Audio-visual End-to-end Multi-channel Speech Separation, Dereverberation and Recognition
Guinan Li, Jiajun Deng, Mengzhe Geng, Zengrui Jin, Tianzi Wang, Shujie, Hu, Mingyu Cui, Helen Meng, Xunying Liu

TL;DR
This paper introduces an audio-visual multi-channel system that integrates visual information into speech separation, dereverberation, and recognition, significantly improving accuracy in challenging cocktail party scenarios.
Contribution
It proposes a fully integrated audio-visual approach with end-to-end fine-tuning, demonstrating substantial WER reductions over audio-only methods.
Findings
Achieved 9.1% and 6.2% absolute WER reduction over baselines.
Improved speech quality scores such as PESQ, STOI, SRMR.

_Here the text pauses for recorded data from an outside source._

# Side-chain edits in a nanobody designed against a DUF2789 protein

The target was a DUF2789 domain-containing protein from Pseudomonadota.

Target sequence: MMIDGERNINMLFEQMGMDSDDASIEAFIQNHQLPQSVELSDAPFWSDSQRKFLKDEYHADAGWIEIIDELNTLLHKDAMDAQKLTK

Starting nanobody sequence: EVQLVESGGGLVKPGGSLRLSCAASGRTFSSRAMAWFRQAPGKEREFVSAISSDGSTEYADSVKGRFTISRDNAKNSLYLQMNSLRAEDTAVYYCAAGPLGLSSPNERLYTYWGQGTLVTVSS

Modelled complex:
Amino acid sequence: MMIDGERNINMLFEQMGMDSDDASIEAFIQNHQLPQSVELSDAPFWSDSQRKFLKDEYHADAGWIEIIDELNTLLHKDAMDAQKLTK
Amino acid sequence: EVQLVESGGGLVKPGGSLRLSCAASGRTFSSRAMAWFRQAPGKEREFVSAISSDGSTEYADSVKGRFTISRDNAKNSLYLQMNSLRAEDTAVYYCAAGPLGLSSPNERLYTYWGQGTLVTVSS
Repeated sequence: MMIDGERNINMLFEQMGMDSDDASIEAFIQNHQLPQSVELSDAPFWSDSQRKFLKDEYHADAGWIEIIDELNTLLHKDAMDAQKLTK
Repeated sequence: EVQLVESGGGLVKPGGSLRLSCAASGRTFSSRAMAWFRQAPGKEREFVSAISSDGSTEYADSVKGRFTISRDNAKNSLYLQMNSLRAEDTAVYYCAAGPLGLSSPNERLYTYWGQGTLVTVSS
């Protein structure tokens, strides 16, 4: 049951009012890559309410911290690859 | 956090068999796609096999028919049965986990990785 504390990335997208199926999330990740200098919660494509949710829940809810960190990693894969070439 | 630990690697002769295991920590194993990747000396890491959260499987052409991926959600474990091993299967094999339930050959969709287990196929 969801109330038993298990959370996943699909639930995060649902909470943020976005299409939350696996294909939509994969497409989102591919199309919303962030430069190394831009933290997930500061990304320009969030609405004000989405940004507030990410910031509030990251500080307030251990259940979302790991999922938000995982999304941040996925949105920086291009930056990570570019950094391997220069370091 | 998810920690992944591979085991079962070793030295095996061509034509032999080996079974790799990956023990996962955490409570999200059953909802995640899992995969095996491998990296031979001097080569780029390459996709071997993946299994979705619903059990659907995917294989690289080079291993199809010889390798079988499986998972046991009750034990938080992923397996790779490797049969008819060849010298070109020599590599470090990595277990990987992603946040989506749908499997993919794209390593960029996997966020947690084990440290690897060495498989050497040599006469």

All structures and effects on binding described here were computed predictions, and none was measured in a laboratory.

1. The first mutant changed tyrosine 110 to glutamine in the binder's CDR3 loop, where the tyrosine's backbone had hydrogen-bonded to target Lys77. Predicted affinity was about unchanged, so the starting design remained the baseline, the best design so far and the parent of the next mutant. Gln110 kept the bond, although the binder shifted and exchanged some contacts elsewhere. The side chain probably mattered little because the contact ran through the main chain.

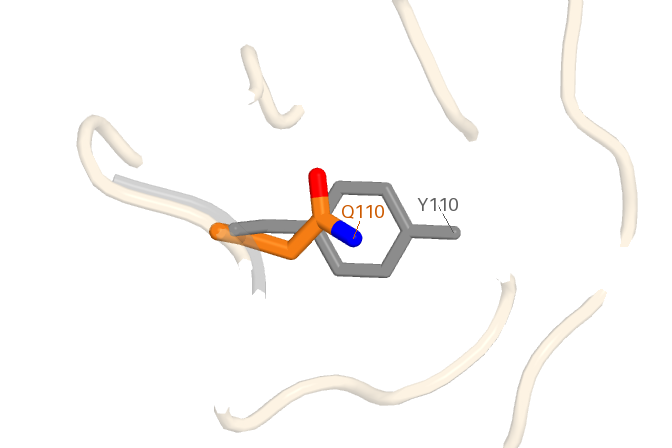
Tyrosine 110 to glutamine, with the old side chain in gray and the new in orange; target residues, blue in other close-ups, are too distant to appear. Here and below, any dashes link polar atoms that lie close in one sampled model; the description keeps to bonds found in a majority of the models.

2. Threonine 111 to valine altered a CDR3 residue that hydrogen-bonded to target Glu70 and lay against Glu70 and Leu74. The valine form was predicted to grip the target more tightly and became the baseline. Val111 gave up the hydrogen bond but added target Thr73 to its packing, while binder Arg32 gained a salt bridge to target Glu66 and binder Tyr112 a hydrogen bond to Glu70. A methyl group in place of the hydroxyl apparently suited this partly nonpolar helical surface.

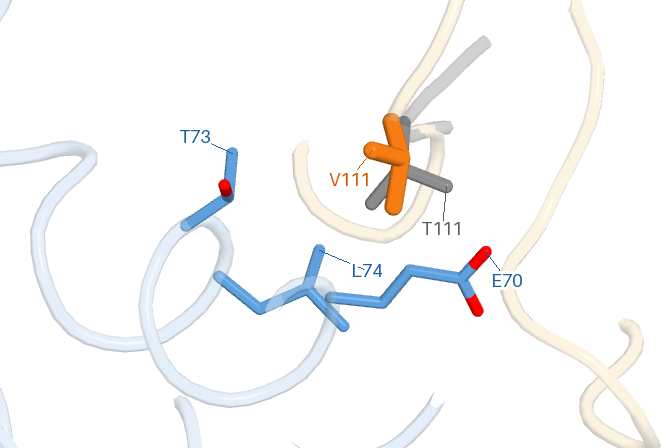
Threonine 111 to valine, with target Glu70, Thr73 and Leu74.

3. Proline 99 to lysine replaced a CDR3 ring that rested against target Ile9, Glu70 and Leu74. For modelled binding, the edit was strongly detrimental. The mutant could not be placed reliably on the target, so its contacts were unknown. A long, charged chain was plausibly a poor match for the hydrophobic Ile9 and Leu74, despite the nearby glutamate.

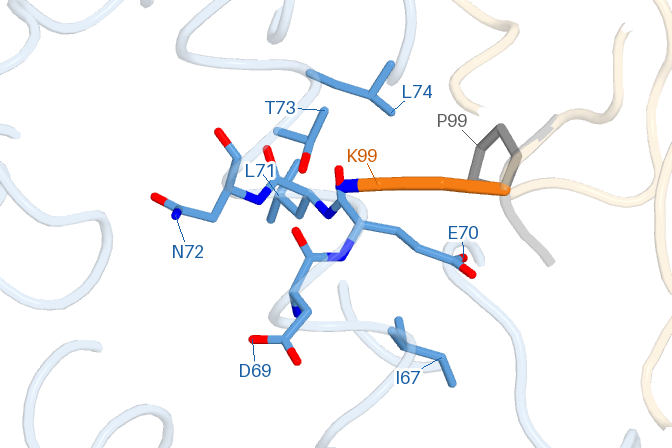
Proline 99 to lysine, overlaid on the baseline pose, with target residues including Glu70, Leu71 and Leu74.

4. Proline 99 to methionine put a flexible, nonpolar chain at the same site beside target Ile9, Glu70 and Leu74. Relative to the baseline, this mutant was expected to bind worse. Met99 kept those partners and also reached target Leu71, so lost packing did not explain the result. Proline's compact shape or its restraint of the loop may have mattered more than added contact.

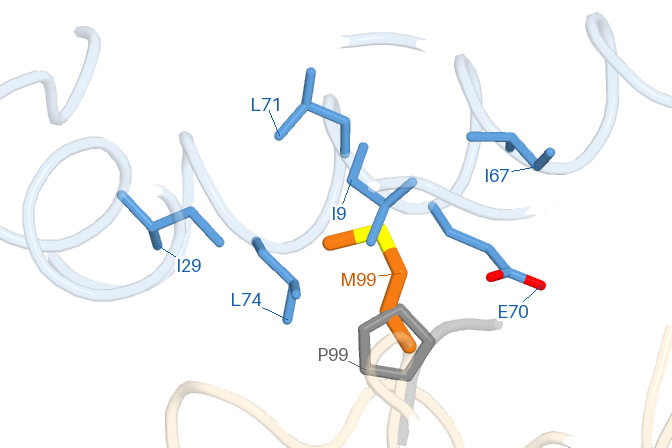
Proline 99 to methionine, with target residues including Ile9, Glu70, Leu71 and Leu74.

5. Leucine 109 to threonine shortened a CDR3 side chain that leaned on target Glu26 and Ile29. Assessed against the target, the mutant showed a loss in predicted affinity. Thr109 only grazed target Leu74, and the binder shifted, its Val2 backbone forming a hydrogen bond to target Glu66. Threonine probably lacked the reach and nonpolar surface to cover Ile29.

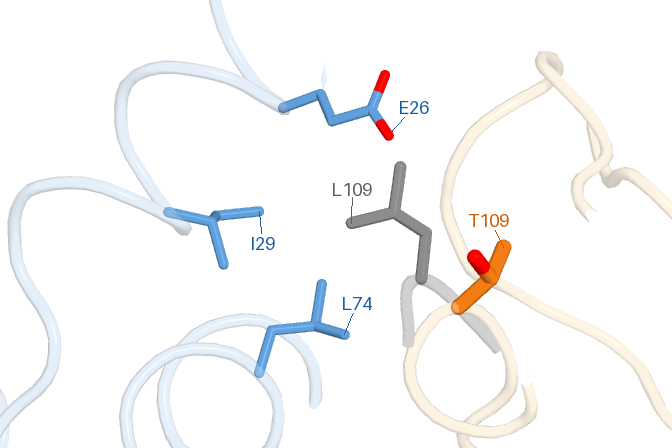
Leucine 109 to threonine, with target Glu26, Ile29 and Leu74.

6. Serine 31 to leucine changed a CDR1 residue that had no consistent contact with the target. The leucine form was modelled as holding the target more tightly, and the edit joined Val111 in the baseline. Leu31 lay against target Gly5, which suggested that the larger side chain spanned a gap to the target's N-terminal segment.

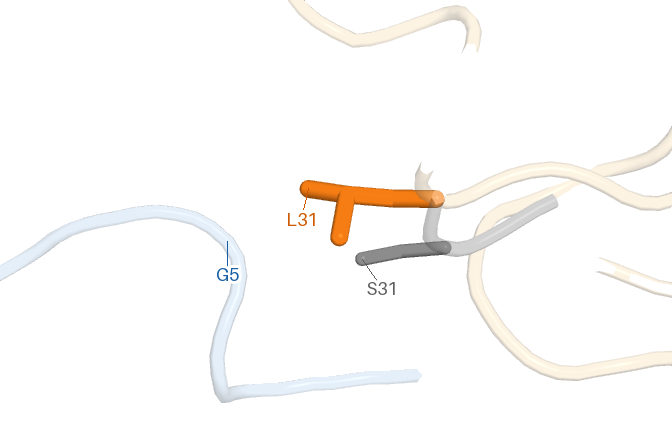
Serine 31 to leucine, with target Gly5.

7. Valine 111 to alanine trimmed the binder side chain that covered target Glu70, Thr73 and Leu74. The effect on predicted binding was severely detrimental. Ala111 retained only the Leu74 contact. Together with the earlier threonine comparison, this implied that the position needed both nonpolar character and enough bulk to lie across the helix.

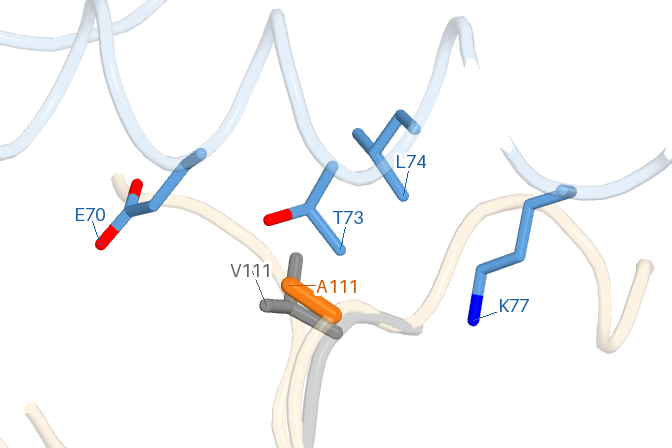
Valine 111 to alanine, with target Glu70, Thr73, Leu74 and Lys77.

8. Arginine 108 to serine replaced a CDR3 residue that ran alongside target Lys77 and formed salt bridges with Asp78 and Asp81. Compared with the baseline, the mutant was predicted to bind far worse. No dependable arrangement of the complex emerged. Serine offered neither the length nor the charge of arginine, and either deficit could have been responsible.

Validated effectiveness on simulated and replayed Oxford LRS2 data.
Abstract
Accurate recognition of cocktail party speech containing overlapping speakers, noise and reverberation remains a highly challenging task to date. Motivated by the invariance of visual modality to acoustic signal corruption, an audio-visual multi-channel speech separation, dereverberation and recognition approach featuring a full incorporation of visual information into all system components is proposed in this paper. The efficacy of the video input is consistently demonstrated in mask-based MVDR speech separation, DNN-WPE or spectral mapping (SpecM) based speech dereverberation front-end and Conformer ASR back-end. Audio-visual integrated front-end architectures performing speech separation and dereverberation in a pipelined or joint fashion via mask-based WPD are investigated. The error cost mismatch between the speech enhancement front-end and ASR back-end components is minimized by…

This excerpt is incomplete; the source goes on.